* _TASK INSTRUCTIONS_
Produce the same data once more, line for line.
-- RECORDS FOR THE EXERCISE follows --
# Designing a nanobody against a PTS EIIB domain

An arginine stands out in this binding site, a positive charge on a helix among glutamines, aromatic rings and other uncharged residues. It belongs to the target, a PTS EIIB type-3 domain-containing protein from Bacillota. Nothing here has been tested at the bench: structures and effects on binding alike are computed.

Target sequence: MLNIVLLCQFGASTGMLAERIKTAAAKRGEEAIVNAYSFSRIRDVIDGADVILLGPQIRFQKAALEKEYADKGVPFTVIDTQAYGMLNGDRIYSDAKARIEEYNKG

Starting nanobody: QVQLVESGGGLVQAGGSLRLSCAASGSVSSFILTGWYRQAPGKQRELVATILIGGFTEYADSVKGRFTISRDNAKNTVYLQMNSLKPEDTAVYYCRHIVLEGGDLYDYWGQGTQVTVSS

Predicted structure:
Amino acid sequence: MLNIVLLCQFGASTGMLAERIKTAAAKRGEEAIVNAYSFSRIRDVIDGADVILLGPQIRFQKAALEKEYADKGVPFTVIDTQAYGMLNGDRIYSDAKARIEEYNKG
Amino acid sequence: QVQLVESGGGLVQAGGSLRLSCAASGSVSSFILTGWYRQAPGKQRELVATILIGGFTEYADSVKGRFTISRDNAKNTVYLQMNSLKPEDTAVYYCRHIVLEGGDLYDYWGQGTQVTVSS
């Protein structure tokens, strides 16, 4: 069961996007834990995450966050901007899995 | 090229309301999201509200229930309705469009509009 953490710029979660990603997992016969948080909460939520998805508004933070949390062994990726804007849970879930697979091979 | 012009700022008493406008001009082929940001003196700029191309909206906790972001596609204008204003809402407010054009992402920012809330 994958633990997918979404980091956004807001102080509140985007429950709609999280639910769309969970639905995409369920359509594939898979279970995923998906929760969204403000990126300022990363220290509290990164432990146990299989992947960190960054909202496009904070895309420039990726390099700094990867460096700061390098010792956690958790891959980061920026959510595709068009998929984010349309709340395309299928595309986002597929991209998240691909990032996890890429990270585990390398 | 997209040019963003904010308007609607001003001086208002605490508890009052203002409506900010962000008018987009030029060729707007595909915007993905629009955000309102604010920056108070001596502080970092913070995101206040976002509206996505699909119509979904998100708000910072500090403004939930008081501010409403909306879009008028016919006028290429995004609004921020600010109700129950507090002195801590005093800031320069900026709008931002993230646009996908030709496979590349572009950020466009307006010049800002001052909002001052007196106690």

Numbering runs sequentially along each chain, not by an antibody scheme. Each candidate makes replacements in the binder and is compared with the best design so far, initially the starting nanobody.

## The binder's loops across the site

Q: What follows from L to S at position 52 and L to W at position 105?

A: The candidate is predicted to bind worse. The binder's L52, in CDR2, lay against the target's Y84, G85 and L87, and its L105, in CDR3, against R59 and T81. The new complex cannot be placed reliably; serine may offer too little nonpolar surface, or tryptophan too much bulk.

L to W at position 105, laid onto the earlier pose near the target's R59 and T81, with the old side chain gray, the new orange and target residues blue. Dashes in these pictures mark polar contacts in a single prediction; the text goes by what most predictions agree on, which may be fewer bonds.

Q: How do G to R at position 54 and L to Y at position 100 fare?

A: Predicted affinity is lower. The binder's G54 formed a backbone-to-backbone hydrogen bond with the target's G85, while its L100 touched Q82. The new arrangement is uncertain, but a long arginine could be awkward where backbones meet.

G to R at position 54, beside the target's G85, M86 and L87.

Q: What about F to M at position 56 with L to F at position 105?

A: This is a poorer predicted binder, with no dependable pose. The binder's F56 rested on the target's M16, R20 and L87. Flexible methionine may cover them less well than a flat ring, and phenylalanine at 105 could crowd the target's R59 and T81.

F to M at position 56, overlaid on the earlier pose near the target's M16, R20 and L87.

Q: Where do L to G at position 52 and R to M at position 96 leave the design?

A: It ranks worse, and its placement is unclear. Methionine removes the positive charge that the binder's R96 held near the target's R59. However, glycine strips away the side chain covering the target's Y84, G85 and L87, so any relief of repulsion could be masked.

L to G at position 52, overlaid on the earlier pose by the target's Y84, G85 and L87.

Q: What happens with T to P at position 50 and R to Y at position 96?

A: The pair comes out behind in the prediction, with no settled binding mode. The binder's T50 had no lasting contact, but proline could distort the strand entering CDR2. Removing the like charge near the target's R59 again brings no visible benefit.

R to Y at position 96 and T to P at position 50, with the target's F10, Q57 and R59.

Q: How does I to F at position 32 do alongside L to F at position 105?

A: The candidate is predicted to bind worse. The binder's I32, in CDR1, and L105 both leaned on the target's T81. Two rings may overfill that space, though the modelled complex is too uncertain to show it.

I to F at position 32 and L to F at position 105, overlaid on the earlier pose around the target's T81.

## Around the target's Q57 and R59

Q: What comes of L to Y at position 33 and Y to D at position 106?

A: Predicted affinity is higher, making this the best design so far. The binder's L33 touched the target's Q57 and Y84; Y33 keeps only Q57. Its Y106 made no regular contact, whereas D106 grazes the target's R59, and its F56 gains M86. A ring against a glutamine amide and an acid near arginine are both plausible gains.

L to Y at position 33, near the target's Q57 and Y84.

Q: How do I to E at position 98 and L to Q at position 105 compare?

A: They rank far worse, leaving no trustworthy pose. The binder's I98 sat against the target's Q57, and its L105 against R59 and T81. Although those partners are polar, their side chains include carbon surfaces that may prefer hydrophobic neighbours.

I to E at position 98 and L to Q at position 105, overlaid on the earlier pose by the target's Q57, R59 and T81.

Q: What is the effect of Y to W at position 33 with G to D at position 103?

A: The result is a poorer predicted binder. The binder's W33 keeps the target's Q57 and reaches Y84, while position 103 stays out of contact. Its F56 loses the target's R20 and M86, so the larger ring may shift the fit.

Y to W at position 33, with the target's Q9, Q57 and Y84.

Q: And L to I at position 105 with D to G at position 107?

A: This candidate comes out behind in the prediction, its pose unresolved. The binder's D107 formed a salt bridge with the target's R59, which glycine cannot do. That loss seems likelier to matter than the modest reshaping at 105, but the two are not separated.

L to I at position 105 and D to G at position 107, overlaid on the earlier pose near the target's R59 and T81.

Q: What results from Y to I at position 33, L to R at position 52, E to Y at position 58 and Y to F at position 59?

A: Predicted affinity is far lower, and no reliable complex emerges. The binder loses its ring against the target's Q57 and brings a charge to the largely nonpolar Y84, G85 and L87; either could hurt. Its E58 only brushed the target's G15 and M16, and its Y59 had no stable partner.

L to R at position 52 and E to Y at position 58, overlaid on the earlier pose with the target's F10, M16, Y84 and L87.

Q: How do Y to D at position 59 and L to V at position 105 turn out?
-- RECORDS FOR THE EXERCISE concluded --
* _SOLUTION TO THIS PROBLEM_
# Designing a nanobody against a PTS EIIB domain

An arginine stands out in this binding site, a positive charge on a helix among glutamines, aromatic rings and other uncharged residues. It belongs to the target, a PTS EIIB type-3 domain-containing protein from Bacillota. Nothing here has been tested at the bench: structures and effects on binding alike are computed.

Target sequence: MLNIVLLCQFGASTGMLAERIKTAAAKRGEEAIVNAYSFSRIRDVIDGADVILLGPQIRFQKAALEKEYADKGVPFTVIDTQAYGMLNGDRIYSDAKARIEEYNKG

Starting nanobody: QVQLVESGGGLVQAGGSLRLSCAASGSVSSFILTGWYRQAPGKQRELVATILIGGFTEYADSVKGRFTISRDNAKNTVYLQMNSLKPEDTAVYYCRHIVLEGGDLYDYWGQGTQVTVSS

Predicted structure:
Amino acid sequence: MLNIVLLCQFGASTGMLAERIKTAAAKRGEEAIVNAYSFSRIRDVIDGADVILLGPQIRFQKAALEKEYADKGVPFTVIDTQAYGMLNGDRIYSDAKARIEEYNKG
Amino acid sequence: QVQLVESGGGLVQAGGSLRLSCAASGSVSSFILTGWYRQAPGKQRELVATILIGGFTEYADSVKGRFTISRDNAKNTVYLQMNSLKPEDTAVYYCRHIVLEGGDLYDYWGQGTQVTVSS
């Protein structure tokens, strides 16, 4: 069961996007834990995450966050901007899995 | 090229309301999201509200229930309705469009509009 953490710029979660990603997992016969948080909460939520998805508004933070949390062994990726804007849970879930697979091979 | 012009700022008493406008001009082929940001003196700029191309909206906790972001596609204008204003809402407010054009992402920012809330 994958633990997918979404980091956004807001102080509140985007429950709609999280639910769309969970639905995409369920359509594939898979279970995923998906929760969204403000990126300022990363220290509290990164432990146990299989992947960190960054909202496009904070895309420039990726390099700094990867460096700061390098010792956690958790891959980061920026959510595709068009998929984010349309709340395309299928595309986002597929991209998240691909990032996890890429990270585990390398 | 997209040019963003904010308007609607001003001086208002605490508890009052203002409506900010962000008018987009030029060729707007595909915007993905629009955000309102604010920056108070001596502080970092913070995101206040976002509206996505699909119509979904998100708000910072500090403004939930008081501010409403909306879009008028016919006028290429995004609004921020600010109700129950507090002195801590005093800031320069900026709008931002993230646009996908030709496979590349572009950020466009307006010049800002001052909002001052007196106690």

Numbering runs sequentially along each chain, not by an antibody scheme. Each candidate makes replacements in the binder and is compared with the best design so far, initially the starting nanobody.

## The binder's loops across the site

Q: What follows from L to S at position 52 and L to W at position 105?

A: The candidate is predicted to bind worse. The binder's L52, in CDR2, lay against the target's Y84, G85 and L87, and its L105, in CDR3, against R59 and T81. The new complex cannot be placed reliably; serine may offer too little nonpolar surface, or tryptophan too much bulk.

L to W at position 105, laid onto the earlier pose near the target's R59 and T81, with the old side chain gray, the new orange and target residues blue. Dashes in these pictures mark polar contacts in a single prediction; the text goes by what most predictions agree on, which may be fewer bonds.

Q: How do G to R at position 54 and L to Y at position 100 fare?

A: Predicted affinity is lower. The binder's G54 formed a backbone-to-backbone hydrogen bond with the target's G85, while its L100 touched Q82. The new arrangement is uncertain, but a long arginine could be awkward where backbones meet.

G to R at position 54, beside the target's G85, M86 and L87.

Q: What about F to M at position 56 with L to F at position 105?

A: This is a poorer predicted binder, with no dependable pose. The binder's F56 rested on the target's M16, R20 and L87. Flexible methionine may cover them less well than a flat ring, and phenylalanine at 105 could crowd the target's R59 and T81.

F to M at position 56, overlaid on the earlier pose near the target's M16, R20 and L87.

Q: Where do L to G at position 52 and R to M at position 96 leave the design?

A: It ranks worse, and its placement is unclear. Methionine removes the positive charge that the binder's R96 held near the target's R59. However, glycine strips away the side chain covering the target's Y84, G85 and L87, so any relief of repulsion could be masked.

L to G at position 52, overlaid on the earlier pose by the target's Y84, G85 and L87.

Q: What happens with T to P at position 50 and R to Y at position 96?

A: The pair comes out behind in the prediction, with no settled binding mode. The binder's T50 had no lasting contact, but proline could distort the strand entering CDR2. Removing the like charge near the target's R59 again brings no visible benefit.

R to Y at position 96 and T to P at position 50, with the target's F10, Q57 and R59.

Q: How does I to F at position 32 do alongside L to F at position 105?

A: The candidate is predicted to bind worse. The binder's I32, in CDR1, and L105 both leaned on the target's T81. Two rings may overfill that space, though the modelled complex is too uncertain to show it.

I to F at position 32 and L to F at position 105, overlaid on the earlier pose around the target's T81.

## Around the target's Q57 and R59

Q: What comes of L to Y at position 33 and Y to D at position 106?

A: Predicted affinity is higher, making this the best design so far. The binder's L33 touched the target's Q57 and Y84; Y33 keeps only Q57. Its Y106 made no regular contact, whereas D106 grazes the target's R59, and its F56 gains M86. A ring against a glutamine amide and an acid near arginine are both plausible gains.

L to Y at position 33, near the target's Q57 and Y84.

Q: How do I to E at position 98 and L to Q at position 105 compare?

A: They rank far worse, leaving no trustworthy pose. The binder's I98 sat against the target's Q57, and its L105 against R59 and T81. Although those partners are polar, their side chains include carbon surfaces that may prefer hydrophobic neighbours.

I to E at position 98 and L to Q at position 105, overlaid on the earlier pose by the target's Q57, R59 and T81.

Q: What is the effect of Y to W at position 33 with G to D at position 103?

A: The result is a poorer predicted binder. The binder's W33 keeps the target's Q57 and reaches Y84, while position 103 stays out of contact. Its F56 loses the target's R20 and M86, so the larger ring may shift the fit.

Y to W at position 33, with the target's Q9, Q57 and Y84.

Q: And L to I at position 105 with D to G at position 107?

A: This candidate comes out behind in the prediction, its pose unresolved. The binder's D107 formed a salt bridge with the target's R59, which glycine cannot do. That loss seems likelier to matter than the modest reshaping at 105, but the two are not separated.

L to I at position 105 and D to G at position 107, overlaid on the earlier pose near the target's R59 and T81.

Q: What results from Y to I at position 33, L to R at position 52, E to Y at position 58 and Y to F at position 59?

A: Predicted affinity is far lower, and no reliable complex emerges. The binder loses its ring against the target's Q57 and brings a charge to the largely nonpolar Y84, G85 and L87; either could hurt. Its E58 only brushed the target's G15 and M16, and its Y59 had no stable partner.

L to R at position 52 and E to Y at position 58, overlaid on the earlier pose with the target's F10, M16, Y84 and L87.

Q: How do Y to D at position 59 and L to V at position 105 turn out?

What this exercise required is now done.